**Prompt**
Copy from the first line below down to and including the line with "Result: The prediction puts it". Skip the pictures.

**Records from a data collection**
____

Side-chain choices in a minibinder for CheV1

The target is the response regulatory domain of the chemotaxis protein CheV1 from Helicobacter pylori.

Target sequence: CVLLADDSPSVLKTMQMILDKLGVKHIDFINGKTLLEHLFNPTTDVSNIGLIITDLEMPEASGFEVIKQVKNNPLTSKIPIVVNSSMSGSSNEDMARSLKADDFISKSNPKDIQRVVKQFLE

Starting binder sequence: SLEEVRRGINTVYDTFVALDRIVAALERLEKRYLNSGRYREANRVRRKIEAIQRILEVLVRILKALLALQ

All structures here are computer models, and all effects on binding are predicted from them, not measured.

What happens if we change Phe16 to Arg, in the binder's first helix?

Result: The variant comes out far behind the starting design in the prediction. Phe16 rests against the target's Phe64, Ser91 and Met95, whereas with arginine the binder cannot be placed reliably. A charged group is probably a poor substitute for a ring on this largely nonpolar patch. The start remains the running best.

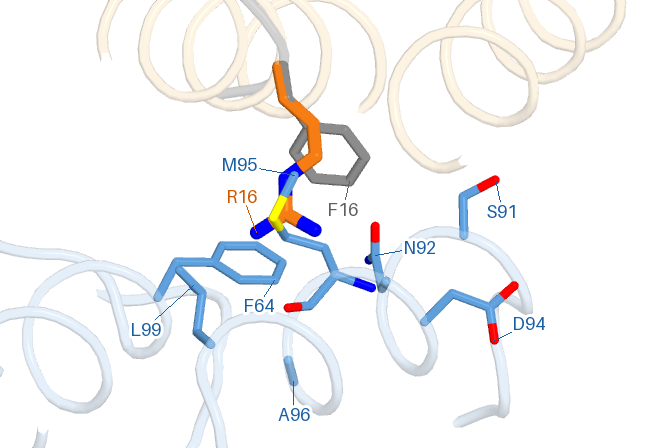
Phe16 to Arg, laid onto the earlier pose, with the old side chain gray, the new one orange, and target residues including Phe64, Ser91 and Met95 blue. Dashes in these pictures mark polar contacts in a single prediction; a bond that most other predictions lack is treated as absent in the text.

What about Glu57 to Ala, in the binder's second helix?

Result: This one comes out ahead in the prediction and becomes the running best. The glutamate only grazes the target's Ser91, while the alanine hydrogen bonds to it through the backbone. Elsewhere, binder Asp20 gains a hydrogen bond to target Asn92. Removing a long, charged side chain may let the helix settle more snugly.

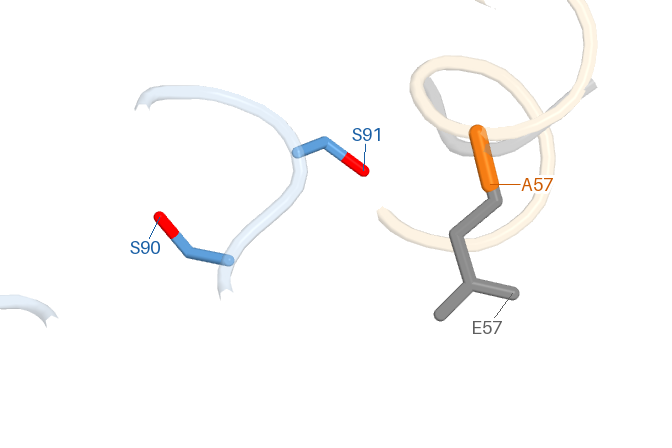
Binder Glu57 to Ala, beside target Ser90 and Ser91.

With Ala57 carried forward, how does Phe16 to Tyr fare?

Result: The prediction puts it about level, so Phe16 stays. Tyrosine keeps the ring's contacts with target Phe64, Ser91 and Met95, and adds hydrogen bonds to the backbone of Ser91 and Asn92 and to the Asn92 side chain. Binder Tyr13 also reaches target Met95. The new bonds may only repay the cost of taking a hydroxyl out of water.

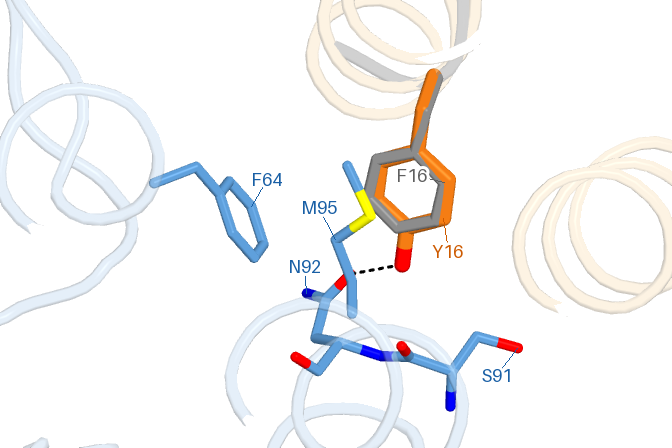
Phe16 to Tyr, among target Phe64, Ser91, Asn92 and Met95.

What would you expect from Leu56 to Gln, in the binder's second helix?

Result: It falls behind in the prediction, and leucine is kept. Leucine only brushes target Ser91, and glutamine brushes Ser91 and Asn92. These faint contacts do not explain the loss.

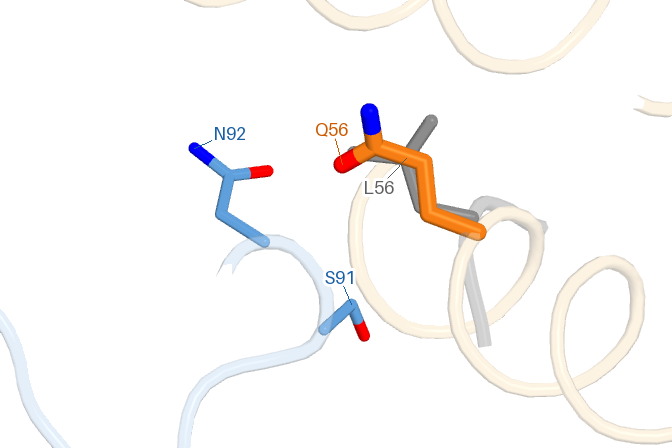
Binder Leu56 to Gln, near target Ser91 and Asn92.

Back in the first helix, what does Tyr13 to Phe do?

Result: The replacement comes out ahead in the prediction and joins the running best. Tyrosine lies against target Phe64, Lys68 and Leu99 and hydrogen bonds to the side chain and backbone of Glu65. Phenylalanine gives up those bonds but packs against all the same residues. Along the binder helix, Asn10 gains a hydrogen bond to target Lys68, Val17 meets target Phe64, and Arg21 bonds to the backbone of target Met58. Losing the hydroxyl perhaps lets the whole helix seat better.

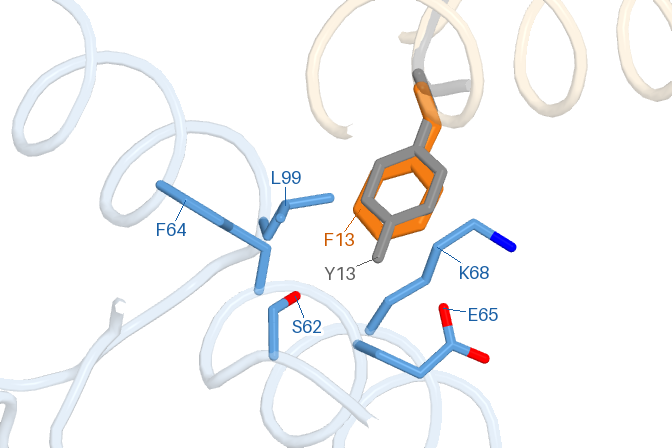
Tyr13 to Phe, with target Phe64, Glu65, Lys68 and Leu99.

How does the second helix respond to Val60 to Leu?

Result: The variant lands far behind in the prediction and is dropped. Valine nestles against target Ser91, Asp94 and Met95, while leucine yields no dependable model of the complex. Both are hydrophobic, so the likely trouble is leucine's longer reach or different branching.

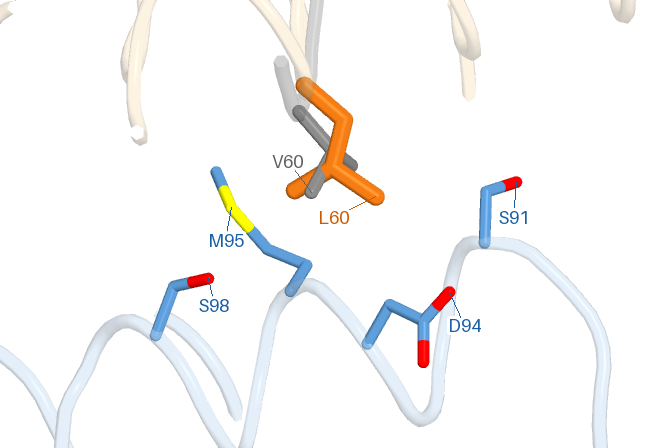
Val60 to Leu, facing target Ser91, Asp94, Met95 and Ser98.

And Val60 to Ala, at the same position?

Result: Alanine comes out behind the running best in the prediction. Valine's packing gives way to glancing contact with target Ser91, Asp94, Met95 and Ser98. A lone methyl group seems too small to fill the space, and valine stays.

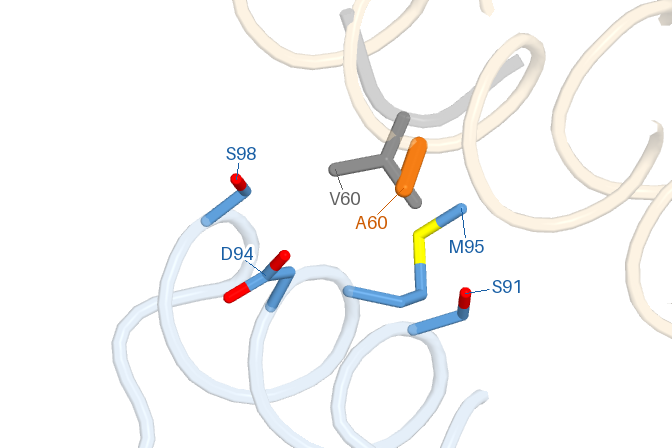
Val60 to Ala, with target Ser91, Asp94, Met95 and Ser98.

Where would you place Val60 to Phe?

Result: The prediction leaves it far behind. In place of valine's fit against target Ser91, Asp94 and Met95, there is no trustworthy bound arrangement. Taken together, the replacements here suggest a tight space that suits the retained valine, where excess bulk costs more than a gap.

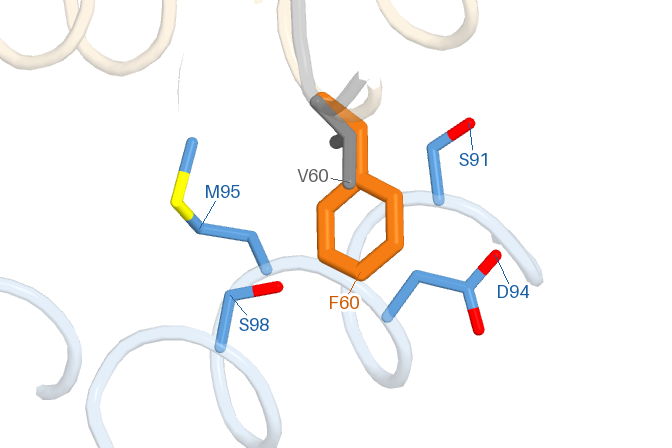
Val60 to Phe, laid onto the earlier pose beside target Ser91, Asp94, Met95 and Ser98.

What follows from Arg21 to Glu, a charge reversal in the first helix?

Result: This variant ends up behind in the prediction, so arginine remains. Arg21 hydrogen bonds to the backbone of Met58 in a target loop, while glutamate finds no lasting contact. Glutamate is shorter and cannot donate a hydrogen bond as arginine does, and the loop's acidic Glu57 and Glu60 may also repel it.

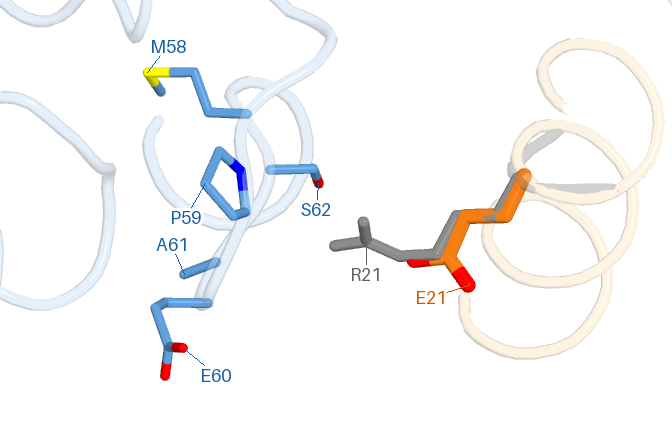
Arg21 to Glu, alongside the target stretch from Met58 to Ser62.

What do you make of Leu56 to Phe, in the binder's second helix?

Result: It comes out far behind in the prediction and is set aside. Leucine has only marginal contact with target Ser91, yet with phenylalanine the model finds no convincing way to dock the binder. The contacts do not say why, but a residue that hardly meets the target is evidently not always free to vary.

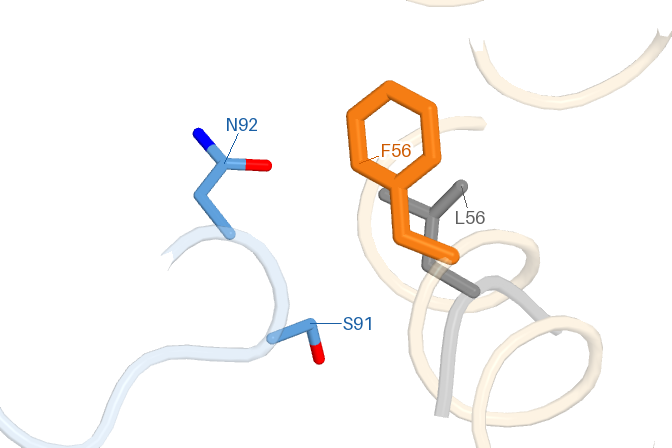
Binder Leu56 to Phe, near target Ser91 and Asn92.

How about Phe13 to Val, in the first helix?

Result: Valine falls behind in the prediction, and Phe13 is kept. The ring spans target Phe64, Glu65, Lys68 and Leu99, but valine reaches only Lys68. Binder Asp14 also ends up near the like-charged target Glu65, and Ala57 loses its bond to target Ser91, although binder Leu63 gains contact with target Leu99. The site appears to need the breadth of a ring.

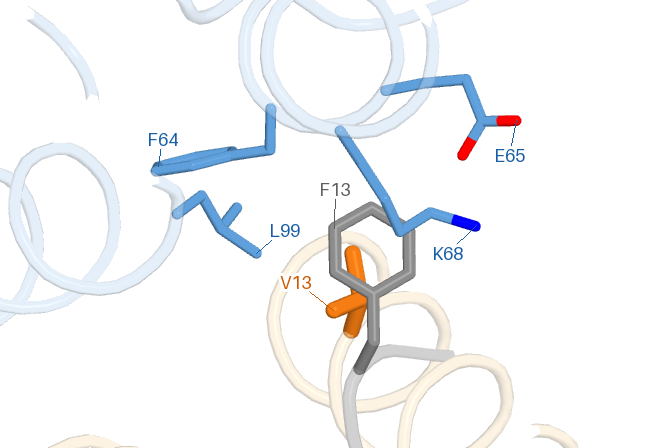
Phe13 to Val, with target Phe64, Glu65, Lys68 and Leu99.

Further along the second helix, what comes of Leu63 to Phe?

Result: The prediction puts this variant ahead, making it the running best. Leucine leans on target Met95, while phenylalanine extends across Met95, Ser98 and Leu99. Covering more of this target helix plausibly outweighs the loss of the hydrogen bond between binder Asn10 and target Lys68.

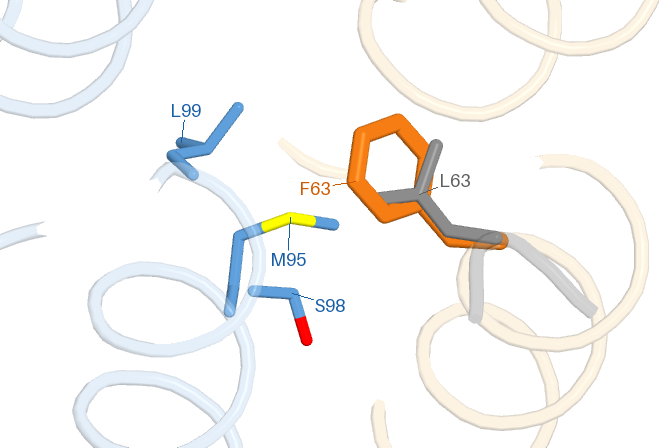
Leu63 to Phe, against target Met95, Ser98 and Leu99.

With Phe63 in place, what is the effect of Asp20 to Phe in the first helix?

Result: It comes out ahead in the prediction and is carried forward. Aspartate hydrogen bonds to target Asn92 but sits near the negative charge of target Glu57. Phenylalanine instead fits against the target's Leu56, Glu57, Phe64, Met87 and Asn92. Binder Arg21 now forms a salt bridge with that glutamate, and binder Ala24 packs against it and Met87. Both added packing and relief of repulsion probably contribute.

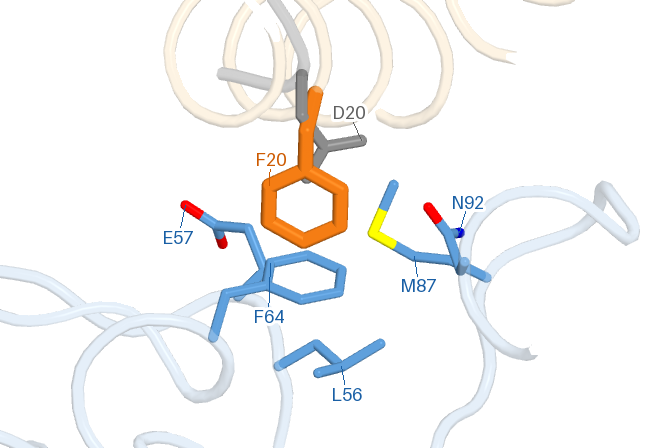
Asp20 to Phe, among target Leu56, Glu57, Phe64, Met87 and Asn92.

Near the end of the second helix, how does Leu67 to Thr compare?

____

**Problem solution**
Side-chain choices in a minibinder for CheV1

The target is the response regulatory domain of the chemotaxis protein CheV1 from Helicobacter pylori.

Target sequence: CVLLADDSPSVLKTMQMILDKLGVKHIDFINGKTLLEHLFNPTTDVSNIGLIITDLEMPEASGFEVIKQVKNNPLTSKIPIVVNSSMSGSSNEDMARSLKADDFISKSNPKDIQRVVKQFLE

Starting binder sequence: SLEEVRRGINTVYDTFVALDRIVAALERLEKRYLNSGRYREANRVRRKIEAIQRILEVLVRILKALLALQ

All structures here are computer models, and all effects on binding are predicted from them, not measured.

What happens if we change Phe16 to Arg, in the binder's first helix?

Result: The variant comes out far behind the starting design in the prediction. Phe16 rests against the target's Phe64, Ser91 and Met95, whereas with arginine the binder cannot be placed reliably. A charged group is probably a poor substitute for a ring on this largely nonpolar patch. The start remains the running best.

Phe16 to Arg, laid onto the earlier pose, with the old side chain gray, the new one orange, and target residues including Phe64, Ser91 and Met95 blue. Dashes in these pictures mark polar contacts in a single prediction; a bond that most other predictions lack is treated as absent in the text.

What about Glu57 to Ala, in the binder's second helix?

Result: This one comes out ahead in the prediction and becomes the running best. The glutamate only grazes the target's Ser91, while the alanine hydrogen bonds to it through the backbone. Elsewhere, binder Asp20 gains a hydrogen bond to target Asn92. Removing a long, charged side chain may let the helix settle more snugly.

Binder Glu57 to Ala, beside target Ser90 and Ser91.

With Ala57 carried forward, how does Phe16 to Tyr fare?

Result: The prediction puts it about level, so Phe16 stays. Tyrosine keeps the ring's contacts with target Phe64, Ser91 and Met95, and adds hydrogen bonds to the backbone of Ser91 and Asn92 and to the Asn92 side chain. Binder Tyr13 also reaches target Met95. The new bonds may only repay the cost of taking a hydroxyl out of water.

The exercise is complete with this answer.